Souvent, par le passé, nos rapports ont donné lieu à des suites concrètes au Parlement. Ces exemples positifs peuvent se multiplier à l'avenir, comme vous l'avez rappelé, monsieur le président. De son côté, la Cour se tient prête à approfondir encore sa relation avec l'Assemblée nationale et le Sénat, pour ce qui concerne sa mission d'assistance au Parlement dans le contrôle de l'action du Gouvernement, ce qui peut se faire sans remettre en cause les autres aspects de sa mission générale d'assistance à l'ensemble des pouvoirs publics.

J'en viens à présent aux idées-forces qui traversent le rapport public annuel.

Premièrement, en matière de finances publiques, l'amélioration constatée ne sera durable qu'au prix d'un accroissement de la maîtrise des dépenses et de l'efficacité et l'efficience des politiques publiques. Deuxièmement, pour répondre toujours plus efficacement aux grands enjeux actuels, les juridictions financières appellent à concentrer les efforts, en clarifiant et ciblant parfois les objectifs de certaines politiques présentées dans le rapport. Troisièmement, pour réussir la mise en oeuvre des projets de modernisation et en tirer tout le bénéfice à long terme, la Cour et les chambres régionales des comptes s'attachent à mettre en lumière les conditions opérationnelles à réunir.

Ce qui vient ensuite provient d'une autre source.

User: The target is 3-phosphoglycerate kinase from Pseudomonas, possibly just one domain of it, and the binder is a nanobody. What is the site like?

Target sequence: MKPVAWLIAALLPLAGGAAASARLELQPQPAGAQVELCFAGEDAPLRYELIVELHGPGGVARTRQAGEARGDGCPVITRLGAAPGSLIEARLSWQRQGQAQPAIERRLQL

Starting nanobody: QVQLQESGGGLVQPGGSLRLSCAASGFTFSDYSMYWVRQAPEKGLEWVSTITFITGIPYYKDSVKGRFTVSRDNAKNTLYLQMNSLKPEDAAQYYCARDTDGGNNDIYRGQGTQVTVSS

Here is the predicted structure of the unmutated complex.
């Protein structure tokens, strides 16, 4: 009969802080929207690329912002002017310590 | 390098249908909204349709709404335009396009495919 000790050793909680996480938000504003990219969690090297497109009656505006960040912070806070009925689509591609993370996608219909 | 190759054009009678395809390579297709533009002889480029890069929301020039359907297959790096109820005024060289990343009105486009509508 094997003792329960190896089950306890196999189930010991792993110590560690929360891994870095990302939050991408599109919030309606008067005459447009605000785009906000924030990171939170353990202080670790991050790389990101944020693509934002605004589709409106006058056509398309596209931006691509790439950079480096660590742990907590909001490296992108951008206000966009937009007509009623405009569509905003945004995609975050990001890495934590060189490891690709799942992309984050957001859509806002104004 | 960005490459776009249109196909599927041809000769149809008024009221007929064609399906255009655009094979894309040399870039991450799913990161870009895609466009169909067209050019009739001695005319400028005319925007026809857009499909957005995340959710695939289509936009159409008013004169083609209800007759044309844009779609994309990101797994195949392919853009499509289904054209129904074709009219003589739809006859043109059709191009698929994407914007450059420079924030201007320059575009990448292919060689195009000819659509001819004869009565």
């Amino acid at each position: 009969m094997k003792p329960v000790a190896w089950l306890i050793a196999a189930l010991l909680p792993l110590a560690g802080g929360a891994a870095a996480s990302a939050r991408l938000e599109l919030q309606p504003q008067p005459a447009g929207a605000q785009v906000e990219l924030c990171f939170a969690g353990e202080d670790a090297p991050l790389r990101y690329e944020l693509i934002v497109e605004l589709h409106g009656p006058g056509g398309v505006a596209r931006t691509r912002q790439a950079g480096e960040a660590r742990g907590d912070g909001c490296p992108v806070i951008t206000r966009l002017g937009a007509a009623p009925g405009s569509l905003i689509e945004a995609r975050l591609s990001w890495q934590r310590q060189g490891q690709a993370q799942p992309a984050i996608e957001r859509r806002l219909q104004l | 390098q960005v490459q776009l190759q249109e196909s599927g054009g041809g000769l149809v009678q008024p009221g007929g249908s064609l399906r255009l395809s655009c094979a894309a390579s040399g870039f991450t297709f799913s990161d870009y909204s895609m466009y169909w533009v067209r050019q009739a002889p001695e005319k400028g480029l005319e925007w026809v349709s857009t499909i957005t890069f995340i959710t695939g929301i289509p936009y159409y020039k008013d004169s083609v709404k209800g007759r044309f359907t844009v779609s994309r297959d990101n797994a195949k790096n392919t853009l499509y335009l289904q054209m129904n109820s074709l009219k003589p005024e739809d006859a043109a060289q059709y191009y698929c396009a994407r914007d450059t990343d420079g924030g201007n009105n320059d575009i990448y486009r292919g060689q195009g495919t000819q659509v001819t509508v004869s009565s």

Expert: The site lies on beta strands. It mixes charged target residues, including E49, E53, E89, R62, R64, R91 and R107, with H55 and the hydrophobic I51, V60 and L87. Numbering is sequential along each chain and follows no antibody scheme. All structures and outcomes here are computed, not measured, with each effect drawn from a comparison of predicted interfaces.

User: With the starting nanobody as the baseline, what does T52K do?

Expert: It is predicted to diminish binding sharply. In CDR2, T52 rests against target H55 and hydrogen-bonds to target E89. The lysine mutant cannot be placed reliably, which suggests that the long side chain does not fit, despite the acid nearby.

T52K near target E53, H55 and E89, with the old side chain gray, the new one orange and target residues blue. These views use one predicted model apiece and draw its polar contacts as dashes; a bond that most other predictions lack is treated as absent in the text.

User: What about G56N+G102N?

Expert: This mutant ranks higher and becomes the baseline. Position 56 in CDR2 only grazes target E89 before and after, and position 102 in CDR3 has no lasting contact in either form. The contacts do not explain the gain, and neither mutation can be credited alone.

Le premier message concerne la situation de nos finances publiques, appréciée au regard des derniers éléments disponibles. En 2017, le déficit public devrait passer sous le seuil des 3 points de produit intérieur brut – PIB – , sous réserve notamment du traitement en comptabilité nationale du coût de l'invalidation, par le Conseil constitutionnel, de la taxe à 3 % sur les dividendes – traitement qui sera connu en mars prochain. Si la prévision du Gouvernement d'un déficit public à 2,9 points de PIB se vérifiait, cela devrait enfin permettre, après près de dix années, de sortir de la procédure de déficit excessif en 2018.

Ce résultat serait en grande partie obtenu grâce à l'amélioration de la conjoncture, qui a provoqué un important surcroît de recettes et, dans une moindre part, aux mesures de freinage de la dépense prises l'été dernier. Le tout aura permis de compenser la sous-estimation des dépenses de l'État mise en évidence par l'audit des finances publiques, que j'ai remis au Premier ministre en juin 2017. L'amélioration est donc réelle, et la Cour des comptes ne peut que la souligner et s'en réjouir.

Pour qu'elle devienne structurelle, donc durable, et qu'elle permette de respecter la trajectoire que vous avez adoptée, je veux toutefois souligner qu'aucun relâchement n'est possible. Même avec un déficit ramené sous la barre des 3 %, la France continue de présenter une situation financière plus dégradée que celle de la quasi-totalité de ses partenaires de la zone euro, avec un budget de l'État dont je veux rappeler qu'il a été continûment déficitaire depuis 1974.